Андрейченко даже произнес:
– Благодать…
Андрейченко был пэпээровцем в составе взвода лейтенанта Погибко, заместителем которого и являлся младший лейтенант Аникин. Андрей, лежа возле огромного трухлявого ствола, внимательно вглядывался в непроглядные, высокие кусты на том берегу. Что-то необъяснимо тревожило его. Противоположный берег казался вымершим.
В этот момент за спинами затаившихся штрафников из второго взвода возникли бойцы Каспревича.
– Куда претесь, олухи?! – гневным шепотом засипел Аникин. Но штрафники будто не слышали его.
– Командир приказал… – бурчали в ответ, бесцеремонно карабкаясь к кромке воды.
В этот же миг раздалась команда переправляться. Аникин узнал голос командира первого взвода, старшего лейтенанта Каспревича. Андрей не удержался, высказав по адресу старлея несколько очень неласковых слов.

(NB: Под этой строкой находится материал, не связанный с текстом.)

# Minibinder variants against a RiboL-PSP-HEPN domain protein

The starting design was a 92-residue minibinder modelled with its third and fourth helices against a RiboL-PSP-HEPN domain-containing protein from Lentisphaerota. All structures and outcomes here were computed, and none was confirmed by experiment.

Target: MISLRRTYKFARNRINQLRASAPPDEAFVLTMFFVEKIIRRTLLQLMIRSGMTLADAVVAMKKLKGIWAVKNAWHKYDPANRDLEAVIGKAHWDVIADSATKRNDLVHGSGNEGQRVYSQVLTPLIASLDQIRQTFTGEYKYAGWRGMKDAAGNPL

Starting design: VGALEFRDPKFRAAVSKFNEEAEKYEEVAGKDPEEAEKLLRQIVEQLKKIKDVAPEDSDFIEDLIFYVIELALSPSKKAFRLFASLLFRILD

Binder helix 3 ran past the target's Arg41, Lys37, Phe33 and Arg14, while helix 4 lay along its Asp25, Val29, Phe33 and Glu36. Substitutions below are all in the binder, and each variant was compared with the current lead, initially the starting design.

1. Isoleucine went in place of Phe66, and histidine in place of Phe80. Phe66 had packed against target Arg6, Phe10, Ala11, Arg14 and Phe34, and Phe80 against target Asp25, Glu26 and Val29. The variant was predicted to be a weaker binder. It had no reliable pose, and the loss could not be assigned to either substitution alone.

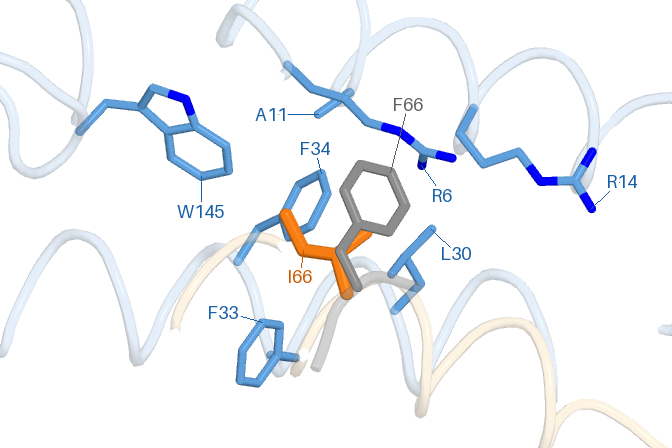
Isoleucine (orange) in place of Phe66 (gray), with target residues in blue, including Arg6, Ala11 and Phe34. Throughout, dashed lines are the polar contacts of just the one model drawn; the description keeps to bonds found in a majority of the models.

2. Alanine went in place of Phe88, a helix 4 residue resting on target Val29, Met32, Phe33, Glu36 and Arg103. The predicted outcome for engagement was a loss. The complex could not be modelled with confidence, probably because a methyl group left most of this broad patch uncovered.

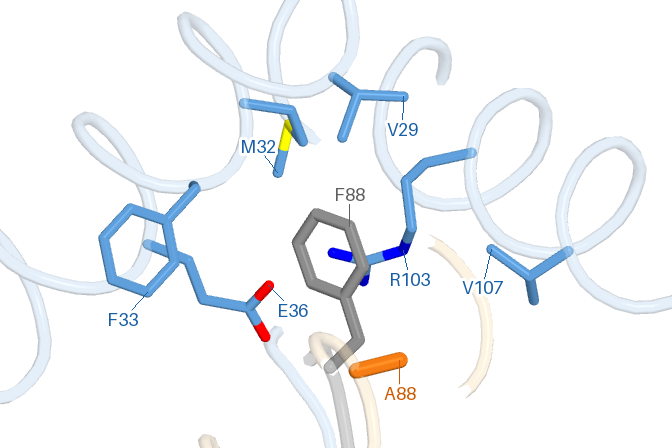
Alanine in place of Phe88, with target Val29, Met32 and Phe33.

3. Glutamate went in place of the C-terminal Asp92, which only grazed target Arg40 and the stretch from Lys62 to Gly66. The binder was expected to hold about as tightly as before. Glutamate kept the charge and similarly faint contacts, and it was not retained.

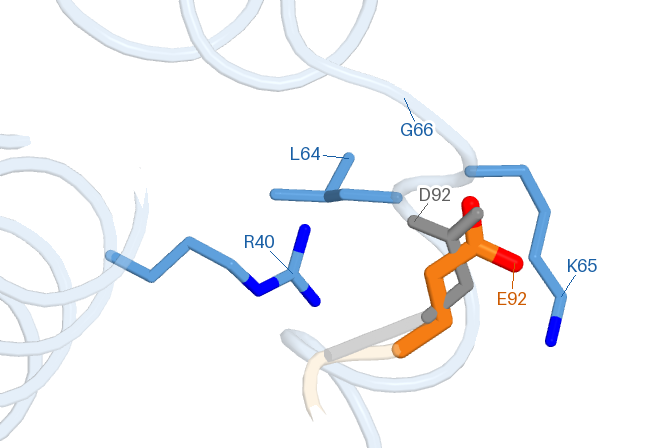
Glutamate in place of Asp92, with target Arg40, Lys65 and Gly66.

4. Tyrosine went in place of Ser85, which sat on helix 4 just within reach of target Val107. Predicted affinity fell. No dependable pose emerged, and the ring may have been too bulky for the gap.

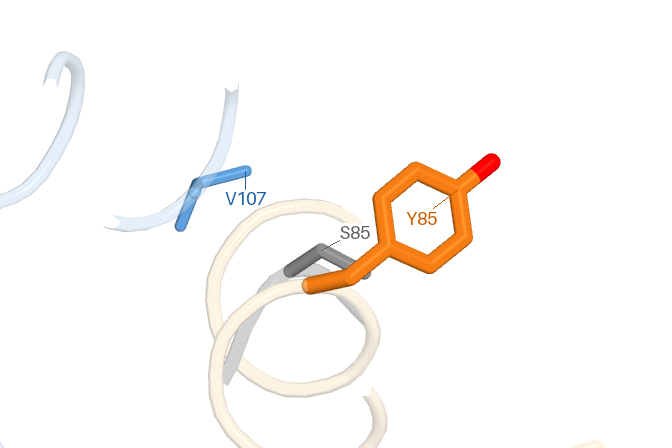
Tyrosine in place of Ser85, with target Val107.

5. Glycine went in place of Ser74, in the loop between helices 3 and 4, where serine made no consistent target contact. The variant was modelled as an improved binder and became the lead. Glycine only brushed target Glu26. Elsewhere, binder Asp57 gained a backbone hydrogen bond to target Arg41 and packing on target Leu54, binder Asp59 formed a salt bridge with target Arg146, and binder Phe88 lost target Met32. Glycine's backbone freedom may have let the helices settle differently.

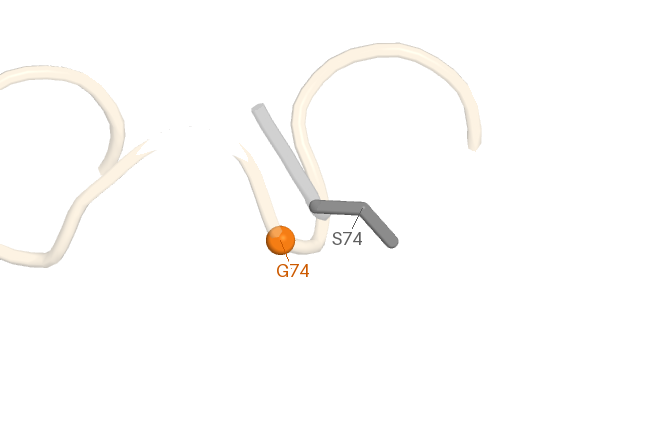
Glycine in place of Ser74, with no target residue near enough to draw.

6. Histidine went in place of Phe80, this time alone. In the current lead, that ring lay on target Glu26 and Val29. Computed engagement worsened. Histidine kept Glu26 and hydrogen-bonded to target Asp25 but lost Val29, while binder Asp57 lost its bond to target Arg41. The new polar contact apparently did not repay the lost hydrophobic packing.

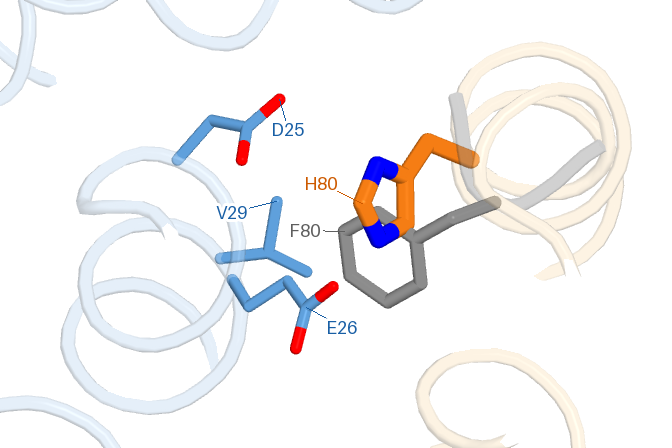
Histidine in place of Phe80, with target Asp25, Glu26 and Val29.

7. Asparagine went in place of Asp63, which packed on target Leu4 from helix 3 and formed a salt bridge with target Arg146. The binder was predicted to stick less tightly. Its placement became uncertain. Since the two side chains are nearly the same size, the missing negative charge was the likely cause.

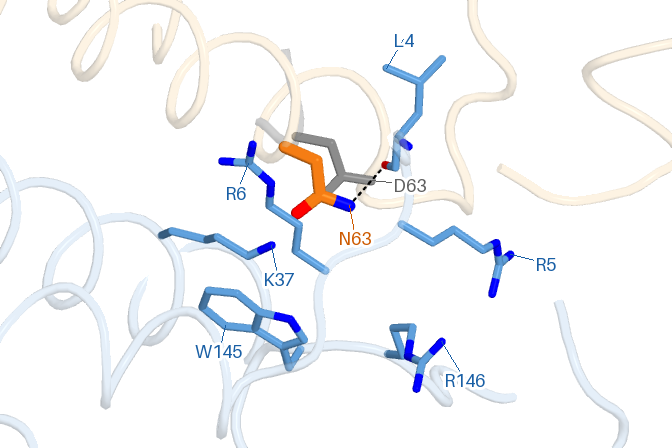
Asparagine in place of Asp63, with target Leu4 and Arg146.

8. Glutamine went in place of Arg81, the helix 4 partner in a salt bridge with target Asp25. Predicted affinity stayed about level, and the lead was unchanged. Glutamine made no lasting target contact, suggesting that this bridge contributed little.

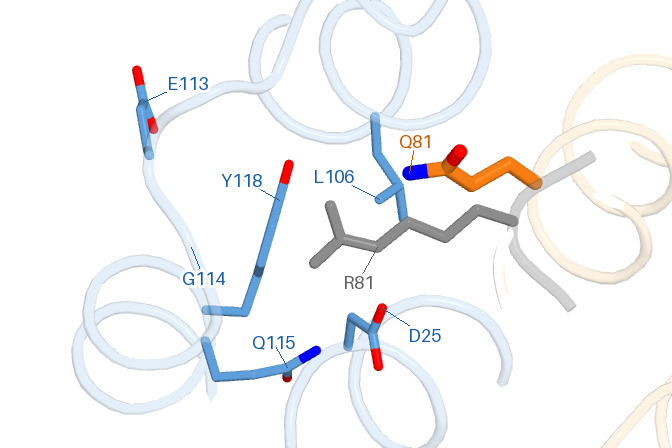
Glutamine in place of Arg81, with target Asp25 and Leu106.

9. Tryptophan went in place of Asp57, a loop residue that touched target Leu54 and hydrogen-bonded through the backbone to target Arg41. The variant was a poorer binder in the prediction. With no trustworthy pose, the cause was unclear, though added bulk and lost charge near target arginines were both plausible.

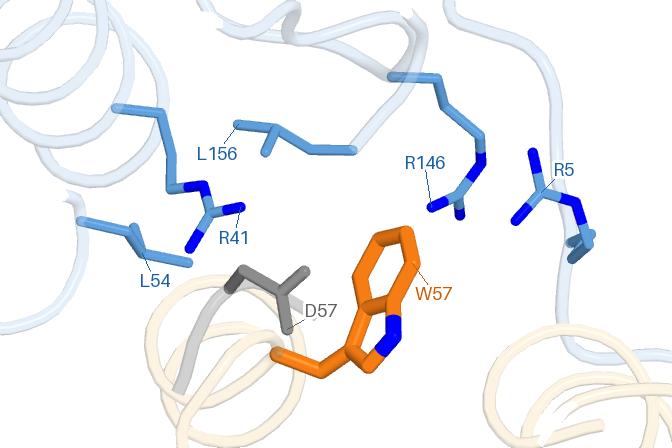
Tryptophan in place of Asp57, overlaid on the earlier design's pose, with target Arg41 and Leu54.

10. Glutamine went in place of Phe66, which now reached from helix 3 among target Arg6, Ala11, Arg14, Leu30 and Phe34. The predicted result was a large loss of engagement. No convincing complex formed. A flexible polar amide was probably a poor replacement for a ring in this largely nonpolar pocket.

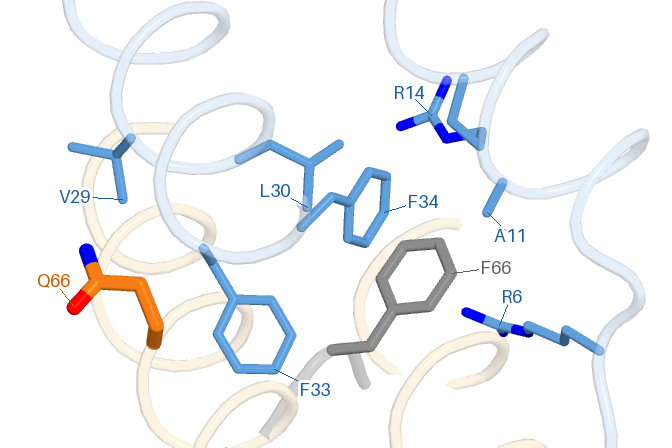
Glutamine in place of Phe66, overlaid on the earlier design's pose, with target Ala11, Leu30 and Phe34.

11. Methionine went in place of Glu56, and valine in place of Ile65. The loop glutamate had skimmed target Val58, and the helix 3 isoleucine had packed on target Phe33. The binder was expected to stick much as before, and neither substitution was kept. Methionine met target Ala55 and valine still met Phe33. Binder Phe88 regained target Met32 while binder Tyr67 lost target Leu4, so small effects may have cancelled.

Тоже, как и Погибко, совсем еще юнец, но до чего же не похожи они были. Вроде оба уже успели повоевать, вкусить с лихвой окопной науки, первое правило которой – прикрой товарища. Но Каспревичу наука эта, как видно, впрок не пошла. Как говорится, не в коня корм.
Роту сформировали «с колес», на узловой станции под Могилев-Подольском. Авианалеты немцев накатывали один за другим, и в пропахшем гарью воздухе стоял грохот постоянно работающих зениток. Вторые сутки горели цистерны с дизельным топливом, застив черным дымом дождливое июльское небо. Соответственно и обстановочка на станции к размеренному спокойствию не располагала.
Командир роты, майор Шибановский, ни одним мускулом не выдавал тревоги, но по той суете, которая царила в штабе, и по красному от пота лицу запыхавшегося от беготни офицера-делопроизводителя было ясно, что формирование роты продвигается через пень-колоду.
Аникин это понял без лишних расспросов. Когда он на перекладных добрался в расположение роты, самих штрафников там еще и в помине не было. Командование армии занималось доукомплектованием штатного офицерского состава штрафного подразделения, и, судя по свирепому выражению лица командира роты, работа эта затягивалась. До сих пор не явились в расположение несколько офицеров, в том числе и командир третьего взвода, заместителем которого должен был стать младший лейтенант Аникин.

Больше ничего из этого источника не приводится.